§ **What to produce**:
Every line holding the string "does" should be copied from the listing.

§ **Material supplied**:
⁂

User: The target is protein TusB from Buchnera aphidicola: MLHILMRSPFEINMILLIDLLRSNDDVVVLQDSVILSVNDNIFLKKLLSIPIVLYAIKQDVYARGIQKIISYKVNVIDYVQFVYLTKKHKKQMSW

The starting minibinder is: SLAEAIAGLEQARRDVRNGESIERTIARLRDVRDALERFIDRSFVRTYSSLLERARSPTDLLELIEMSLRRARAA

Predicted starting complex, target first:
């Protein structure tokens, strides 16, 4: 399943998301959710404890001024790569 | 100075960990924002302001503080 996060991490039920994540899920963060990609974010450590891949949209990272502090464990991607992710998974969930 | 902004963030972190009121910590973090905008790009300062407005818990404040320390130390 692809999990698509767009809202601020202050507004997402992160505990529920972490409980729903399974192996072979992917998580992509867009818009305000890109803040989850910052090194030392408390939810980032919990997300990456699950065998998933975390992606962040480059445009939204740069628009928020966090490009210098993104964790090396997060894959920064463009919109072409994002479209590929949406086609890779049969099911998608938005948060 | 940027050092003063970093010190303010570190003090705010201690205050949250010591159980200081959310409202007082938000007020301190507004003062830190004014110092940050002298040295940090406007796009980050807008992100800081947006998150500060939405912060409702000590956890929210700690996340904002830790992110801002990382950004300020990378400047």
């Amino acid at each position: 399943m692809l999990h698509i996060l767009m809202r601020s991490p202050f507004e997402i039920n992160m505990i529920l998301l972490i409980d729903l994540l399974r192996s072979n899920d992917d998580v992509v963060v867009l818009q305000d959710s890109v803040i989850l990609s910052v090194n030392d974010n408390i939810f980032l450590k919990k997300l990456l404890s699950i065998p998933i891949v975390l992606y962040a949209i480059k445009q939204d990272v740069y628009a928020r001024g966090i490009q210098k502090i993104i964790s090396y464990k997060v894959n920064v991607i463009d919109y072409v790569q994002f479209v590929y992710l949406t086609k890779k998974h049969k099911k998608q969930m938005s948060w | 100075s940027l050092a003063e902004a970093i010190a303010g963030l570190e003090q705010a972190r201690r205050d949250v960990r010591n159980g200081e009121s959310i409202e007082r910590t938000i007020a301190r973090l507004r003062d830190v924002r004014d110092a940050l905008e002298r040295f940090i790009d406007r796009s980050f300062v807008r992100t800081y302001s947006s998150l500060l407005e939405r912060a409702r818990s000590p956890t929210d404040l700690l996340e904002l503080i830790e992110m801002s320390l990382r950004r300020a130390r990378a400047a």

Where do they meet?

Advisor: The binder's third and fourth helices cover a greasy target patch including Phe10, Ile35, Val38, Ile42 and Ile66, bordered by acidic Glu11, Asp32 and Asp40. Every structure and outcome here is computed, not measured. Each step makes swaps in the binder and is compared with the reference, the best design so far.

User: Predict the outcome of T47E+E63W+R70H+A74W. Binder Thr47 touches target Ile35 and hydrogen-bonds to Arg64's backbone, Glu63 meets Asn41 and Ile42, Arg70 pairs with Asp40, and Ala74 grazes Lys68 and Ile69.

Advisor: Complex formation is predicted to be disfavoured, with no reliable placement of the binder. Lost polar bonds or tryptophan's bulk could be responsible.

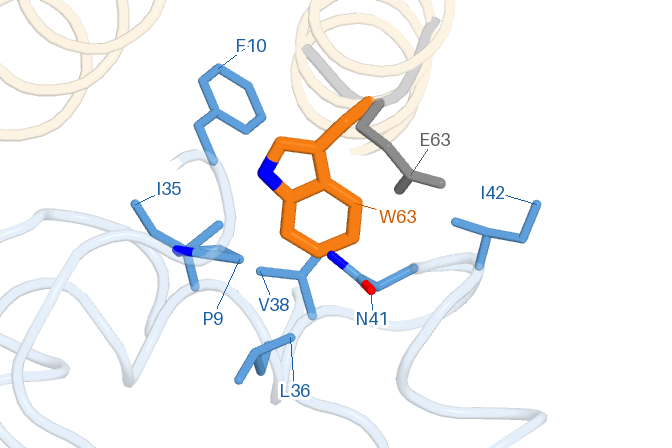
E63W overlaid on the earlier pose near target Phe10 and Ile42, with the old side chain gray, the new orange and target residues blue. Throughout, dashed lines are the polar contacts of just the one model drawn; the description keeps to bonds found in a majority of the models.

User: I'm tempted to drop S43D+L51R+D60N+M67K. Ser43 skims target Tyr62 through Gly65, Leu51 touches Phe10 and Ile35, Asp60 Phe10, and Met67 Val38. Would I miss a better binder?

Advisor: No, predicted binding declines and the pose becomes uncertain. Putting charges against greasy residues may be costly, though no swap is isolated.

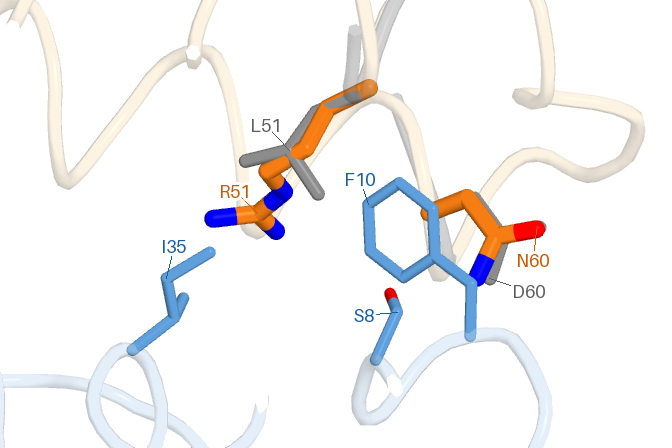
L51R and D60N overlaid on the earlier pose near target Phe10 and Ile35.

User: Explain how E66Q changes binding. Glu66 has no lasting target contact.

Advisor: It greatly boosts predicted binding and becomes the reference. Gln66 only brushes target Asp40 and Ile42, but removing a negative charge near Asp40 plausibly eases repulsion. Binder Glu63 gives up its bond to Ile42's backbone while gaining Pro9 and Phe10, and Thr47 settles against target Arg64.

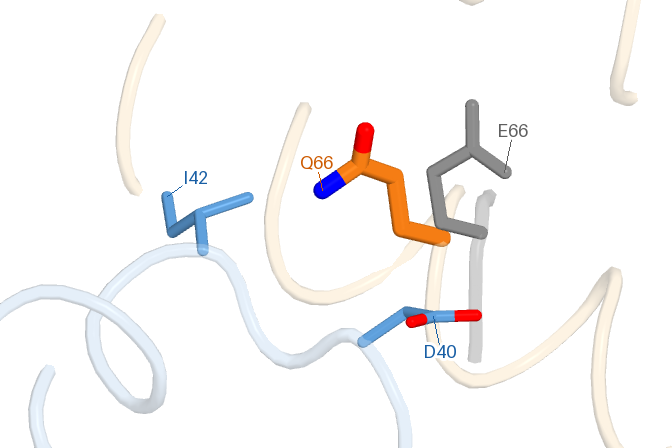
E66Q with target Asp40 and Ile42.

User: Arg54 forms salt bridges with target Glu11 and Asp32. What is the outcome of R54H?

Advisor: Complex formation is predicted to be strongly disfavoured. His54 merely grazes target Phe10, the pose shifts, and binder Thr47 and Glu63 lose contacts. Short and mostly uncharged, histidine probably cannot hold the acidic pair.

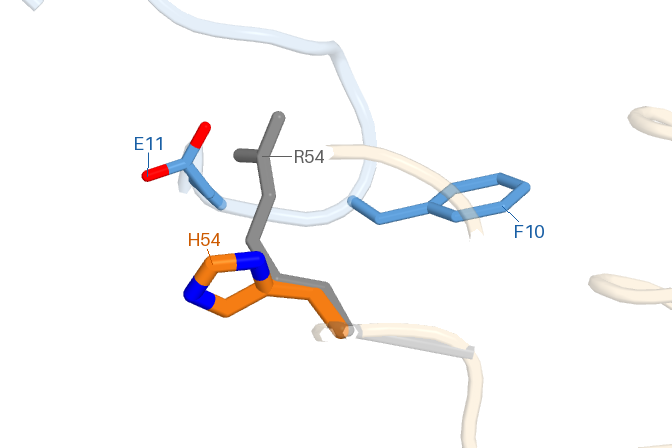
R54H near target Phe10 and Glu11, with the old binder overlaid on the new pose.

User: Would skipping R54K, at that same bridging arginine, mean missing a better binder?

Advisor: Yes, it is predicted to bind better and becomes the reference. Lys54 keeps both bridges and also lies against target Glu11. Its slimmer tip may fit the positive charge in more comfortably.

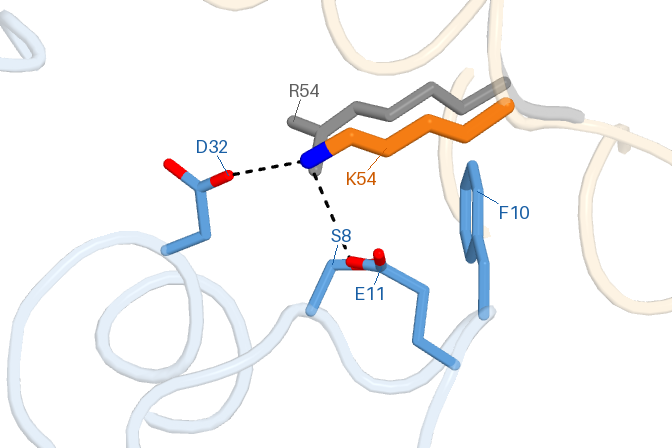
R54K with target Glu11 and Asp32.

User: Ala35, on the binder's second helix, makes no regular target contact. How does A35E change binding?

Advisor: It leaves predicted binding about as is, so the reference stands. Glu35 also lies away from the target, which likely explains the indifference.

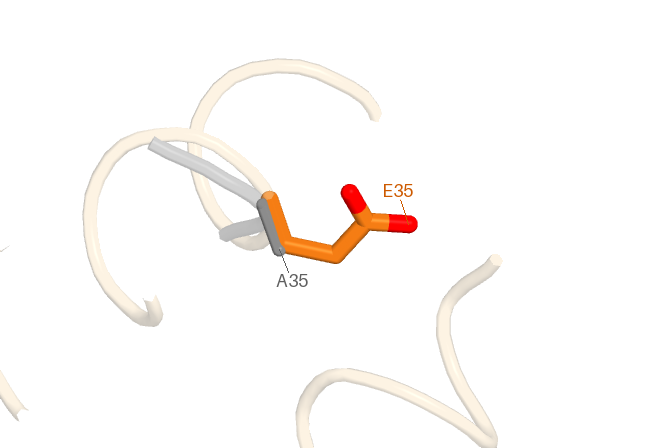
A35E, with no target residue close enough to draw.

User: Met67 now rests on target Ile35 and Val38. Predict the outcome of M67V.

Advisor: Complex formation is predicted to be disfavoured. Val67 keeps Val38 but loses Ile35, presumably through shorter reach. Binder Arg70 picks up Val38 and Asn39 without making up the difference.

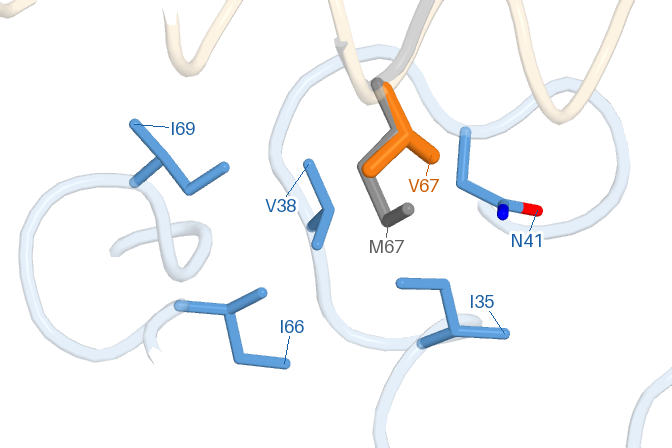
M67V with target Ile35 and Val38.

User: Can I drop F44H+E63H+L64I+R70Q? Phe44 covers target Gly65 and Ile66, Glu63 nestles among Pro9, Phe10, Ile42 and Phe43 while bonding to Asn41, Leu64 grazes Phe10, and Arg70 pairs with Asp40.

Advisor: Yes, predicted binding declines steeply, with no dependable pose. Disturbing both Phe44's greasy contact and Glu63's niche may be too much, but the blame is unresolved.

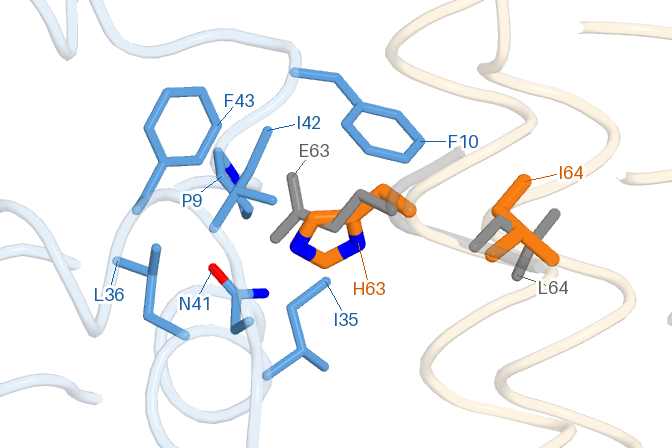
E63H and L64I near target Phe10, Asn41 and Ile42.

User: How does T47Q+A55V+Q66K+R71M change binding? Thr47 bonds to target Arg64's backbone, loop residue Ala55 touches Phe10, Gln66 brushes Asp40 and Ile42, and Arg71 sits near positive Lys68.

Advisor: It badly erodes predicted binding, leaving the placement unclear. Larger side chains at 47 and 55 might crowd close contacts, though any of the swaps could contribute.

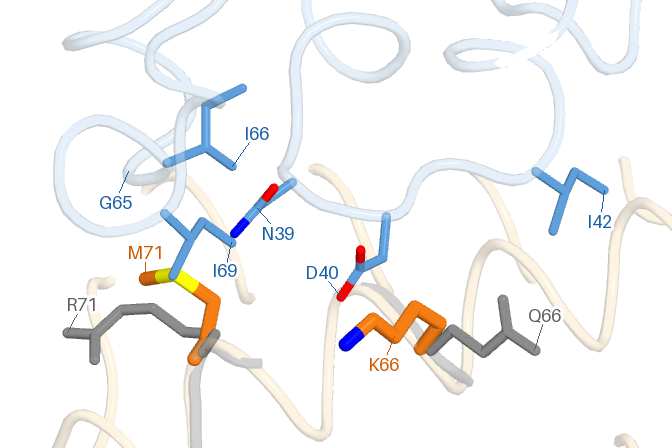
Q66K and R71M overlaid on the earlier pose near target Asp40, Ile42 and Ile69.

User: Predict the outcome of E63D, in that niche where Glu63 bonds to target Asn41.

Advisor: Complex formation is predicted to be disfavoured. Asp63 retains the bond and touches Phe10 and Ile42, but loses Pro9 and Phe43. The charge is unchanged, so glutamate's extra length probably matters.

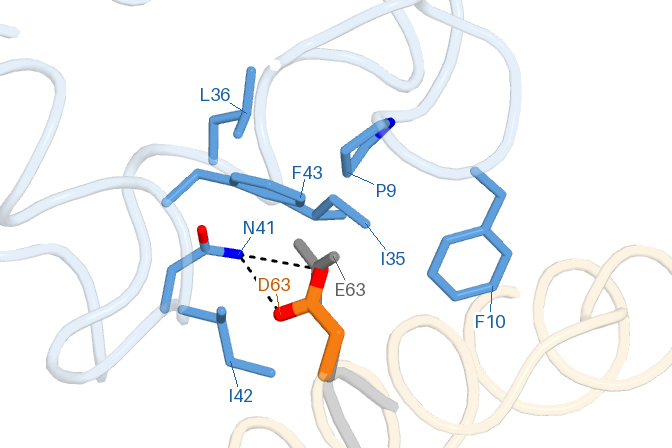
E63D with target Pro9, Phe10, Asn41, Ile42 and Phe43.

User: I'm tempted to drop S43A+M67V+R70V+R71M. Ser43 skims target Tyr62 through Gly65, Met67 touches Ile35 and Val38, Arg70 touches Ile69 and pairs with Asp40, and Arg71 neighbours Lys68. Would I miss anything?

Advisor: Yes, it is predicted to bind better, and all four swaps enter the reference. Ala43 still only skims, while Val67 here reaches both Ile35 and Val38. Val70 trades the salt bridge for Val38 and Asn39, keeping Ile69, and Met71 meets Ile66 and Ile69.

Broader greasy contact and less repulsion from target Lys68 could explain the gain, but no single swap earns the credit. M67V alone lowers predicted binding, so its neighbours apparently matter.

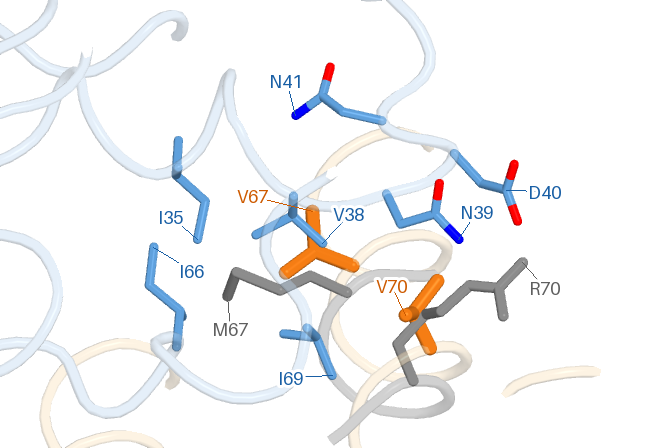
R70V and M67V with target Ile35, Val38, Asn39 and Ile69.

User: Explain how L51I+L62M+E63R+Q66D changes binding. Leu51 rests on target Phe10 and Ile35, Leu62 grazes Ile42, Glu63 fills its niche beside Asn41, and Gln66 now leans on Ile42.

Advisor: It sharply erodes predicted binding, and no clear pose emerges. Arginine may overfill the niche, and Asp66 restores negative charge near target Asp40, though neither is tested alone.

⁂

§ **Result of the exercise**:
User: Ala35, on the binder's second helix, makes no regular target contact. How does A35E change binding?
User: How does T47Q+A55V+Q66K+R71M change binding? Thr47 bonds to target Arg64's backbone, loop residue Ala55 touches Phe10, Gln66 brushes Asp40 and Ile42, and Arg71 sits near positive Lys68.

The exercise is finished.